The online lending industry’s fast development and rising importance to the economy prompted the government to tighten the regulation of OM companies in 2020, including their qualification, use of leverage and OM-backed asset-backed securities, for more sustainable growth. We expect regulatory tightening to slow near-term online consumer loan growth, although other types of consumer lending should continue to increase on rising demand and low penetration. Corporates that rely on boosting sales by extending consumer credit might see slower growth and large ticket-size consumer categories may also be affected in light of their higher usage of consumer loans.
However, the overall impact on retail sales is likely to be limited, as further penetration of household ownerships and China’s rising consumption trend should support consumption in the long run. We also believe China’s consumer credit market remains under-penetrated. We expect consumer credit to play an important role in consumption growth, particularly through online penetration. Over 70% of China’s population aged 18 years and above did not own a credit card in 2019. Meanwhile, the ratio of consumer credit/cash, an indicator of consumer leverage, remains manageable at 14%, slightly higher than Germany’s 13%, but lower than the US’s 33%. That said, China’s rapid pace of consumer credit growth to around 13% of GDP in 2019, from around 5% in 2013, warrants caution, as personal bankruptcy laws in China are less developed than in the US.

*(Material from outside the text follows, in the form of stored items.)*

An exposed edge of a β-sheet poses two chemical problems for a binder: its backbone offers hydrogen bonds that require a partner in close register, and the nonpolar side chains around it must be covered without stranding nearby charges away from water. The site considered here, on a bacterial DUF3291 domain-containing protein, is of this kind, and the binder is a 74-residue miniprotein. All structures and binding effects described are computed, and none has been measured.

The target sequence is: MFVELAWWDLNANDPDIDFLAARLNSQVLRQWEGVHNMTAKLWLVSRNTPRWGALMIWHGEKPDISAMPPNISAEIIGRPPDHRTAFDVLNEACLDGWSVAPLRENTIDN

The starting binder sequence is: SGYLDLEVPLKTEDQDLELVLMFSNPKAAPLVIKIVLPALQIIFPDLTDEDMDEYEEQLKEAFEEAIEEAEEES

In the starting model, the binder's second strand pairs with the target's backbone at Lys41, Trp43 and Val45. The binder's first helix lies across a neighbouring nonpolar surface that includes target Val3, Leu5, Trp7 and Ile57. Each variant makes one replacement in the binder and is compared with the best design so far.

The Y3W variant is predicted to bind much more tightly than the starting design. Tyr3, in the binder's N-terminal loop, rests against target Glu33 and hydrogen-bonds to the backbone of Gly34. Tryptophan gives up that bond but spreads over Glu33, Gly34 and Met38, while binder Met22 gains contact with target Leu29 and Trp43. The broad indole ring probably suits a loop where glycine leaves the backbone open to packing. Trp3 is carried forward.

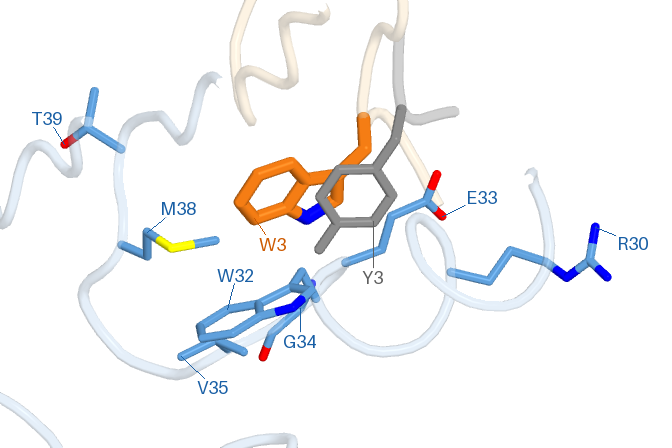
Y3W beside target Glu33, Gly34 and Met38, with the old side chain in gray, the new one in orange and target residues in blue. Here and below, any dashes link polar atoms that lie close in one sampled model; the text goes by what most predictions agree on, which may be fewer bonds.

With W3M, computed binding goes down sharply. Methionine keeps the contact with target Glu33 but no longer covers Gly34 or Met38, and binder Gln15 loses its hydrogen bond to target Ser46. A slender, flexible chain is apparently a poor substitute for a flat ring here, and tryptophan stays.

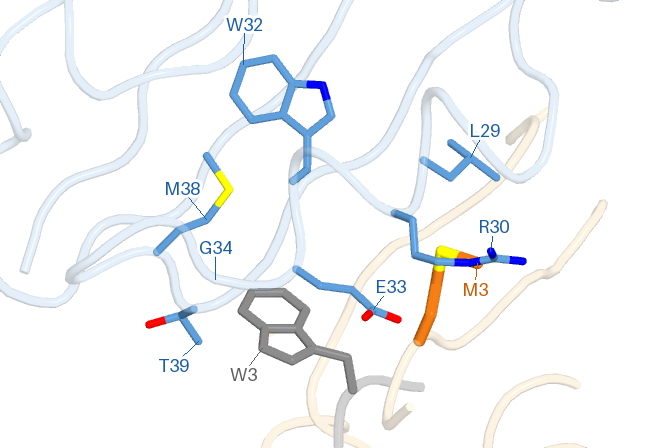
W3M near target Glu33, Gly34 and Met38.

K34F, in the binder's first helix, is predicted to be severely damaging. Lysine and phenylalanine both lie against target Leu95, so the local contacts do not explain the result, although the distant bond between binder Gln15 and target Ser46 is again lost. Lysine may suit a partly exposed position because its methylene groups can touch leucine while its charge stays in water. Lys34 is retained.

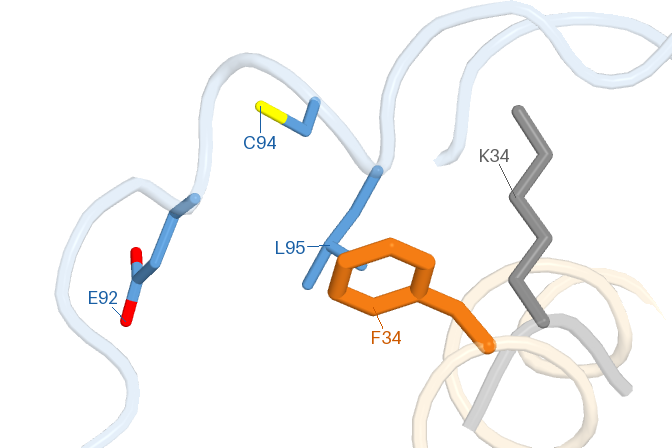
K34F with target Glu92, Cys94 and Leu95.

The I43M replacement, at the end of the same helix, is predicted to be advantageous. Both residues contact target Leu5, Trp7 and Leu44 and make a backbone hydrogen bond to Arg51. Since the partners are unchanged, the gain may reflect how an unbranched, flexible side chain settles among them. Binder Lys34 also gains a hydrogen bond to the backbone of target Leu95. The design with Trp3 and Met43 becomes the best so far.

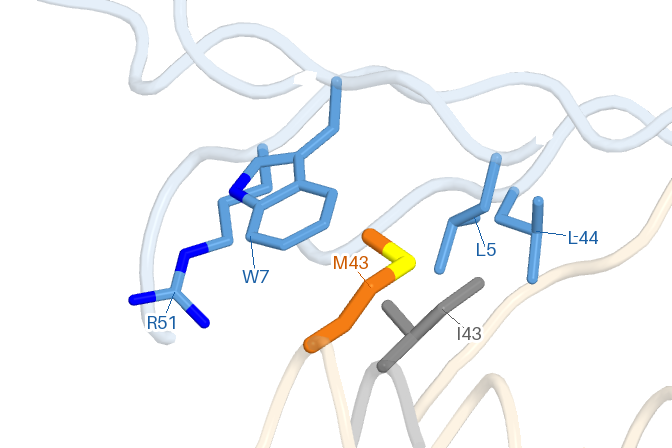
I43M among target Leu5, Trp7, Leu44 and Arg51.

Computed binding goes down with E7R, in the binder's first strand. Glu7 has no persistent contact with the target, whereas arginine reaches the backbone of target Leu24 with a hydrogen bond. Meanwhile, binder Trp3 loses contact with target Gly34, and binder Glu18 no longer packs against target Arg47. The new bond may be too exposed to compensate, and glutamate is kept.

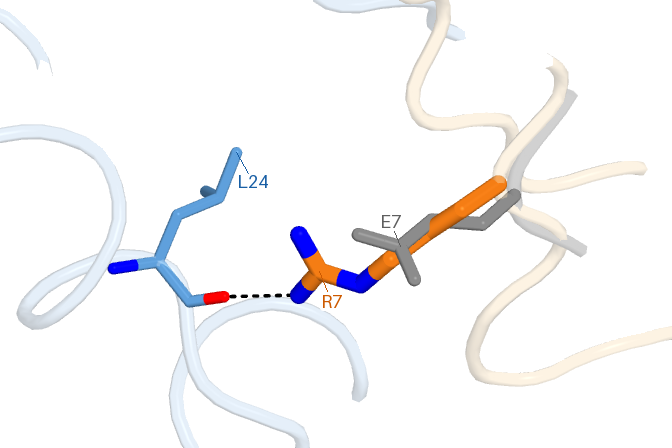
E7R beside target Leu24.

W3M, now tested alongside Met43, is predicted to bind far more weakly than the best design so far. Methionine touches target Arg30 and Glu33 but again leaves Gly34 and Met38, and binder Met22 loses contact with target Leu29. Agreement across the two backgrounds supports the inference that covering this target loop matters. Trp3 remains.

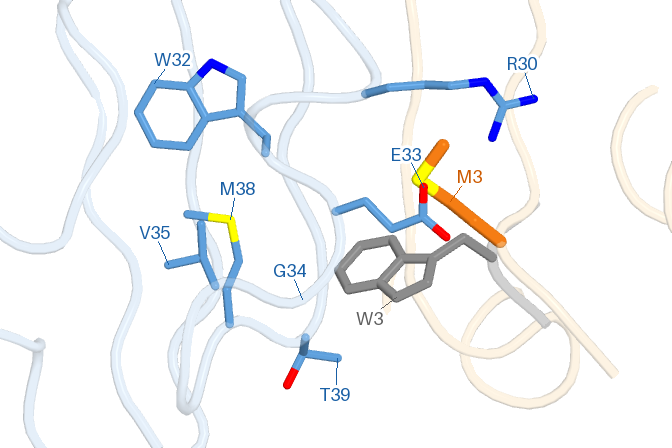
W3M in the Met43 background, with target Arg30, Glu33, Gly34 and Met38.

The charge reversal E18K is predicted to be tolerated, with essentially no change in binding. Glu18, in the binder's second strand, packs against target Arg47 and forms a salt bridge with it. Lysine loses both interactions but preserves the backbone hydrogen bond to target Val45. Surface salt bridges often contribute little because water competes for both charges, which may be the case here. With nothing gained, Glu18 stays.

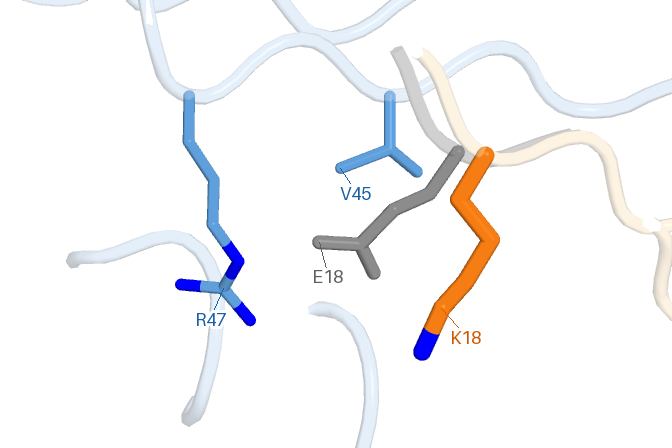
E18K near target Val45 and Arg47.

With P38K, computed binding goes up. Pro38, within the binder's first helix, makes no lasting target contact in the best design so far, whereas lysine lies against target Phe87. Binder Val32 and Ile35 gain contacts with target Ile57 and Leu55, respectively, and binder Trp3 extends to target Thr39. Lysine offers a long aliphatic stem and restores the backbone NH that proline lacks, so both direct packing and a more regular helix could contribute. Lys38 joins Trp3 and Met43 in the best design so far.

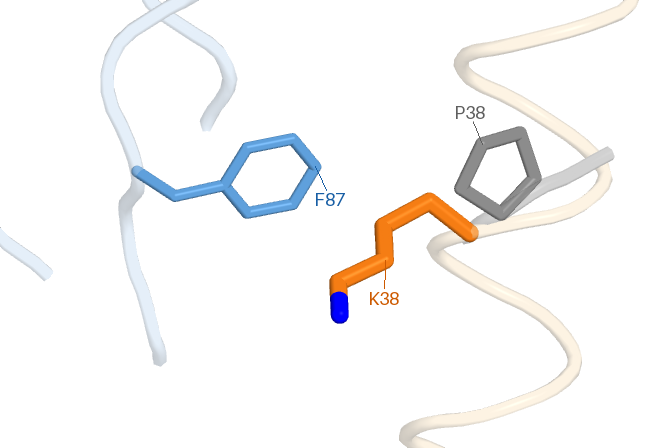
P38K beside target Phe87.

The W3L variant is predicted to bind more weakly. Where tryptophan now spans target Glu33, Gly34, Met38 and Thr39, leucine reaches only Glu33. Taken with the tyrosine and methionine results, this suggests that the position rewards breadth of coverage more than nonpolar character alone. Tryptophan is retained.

Many microloan and consumer finance companies are established by consumer goods companies, retailers and internet conglomerates to boost customer demand and stickiness. Corporates’ increasing exposure to consumer lending may point to additional capital needs and credit risk for their financial service operations. Fitch’s Corporate Rating Criteria requires companies with a financial service unit as an integral part of its business operation to be analysed on a consolidated basis; the financial service unit may be deconsolidated if the debt allocated to the financial service operation is repaid using cash flow of the financial service operation.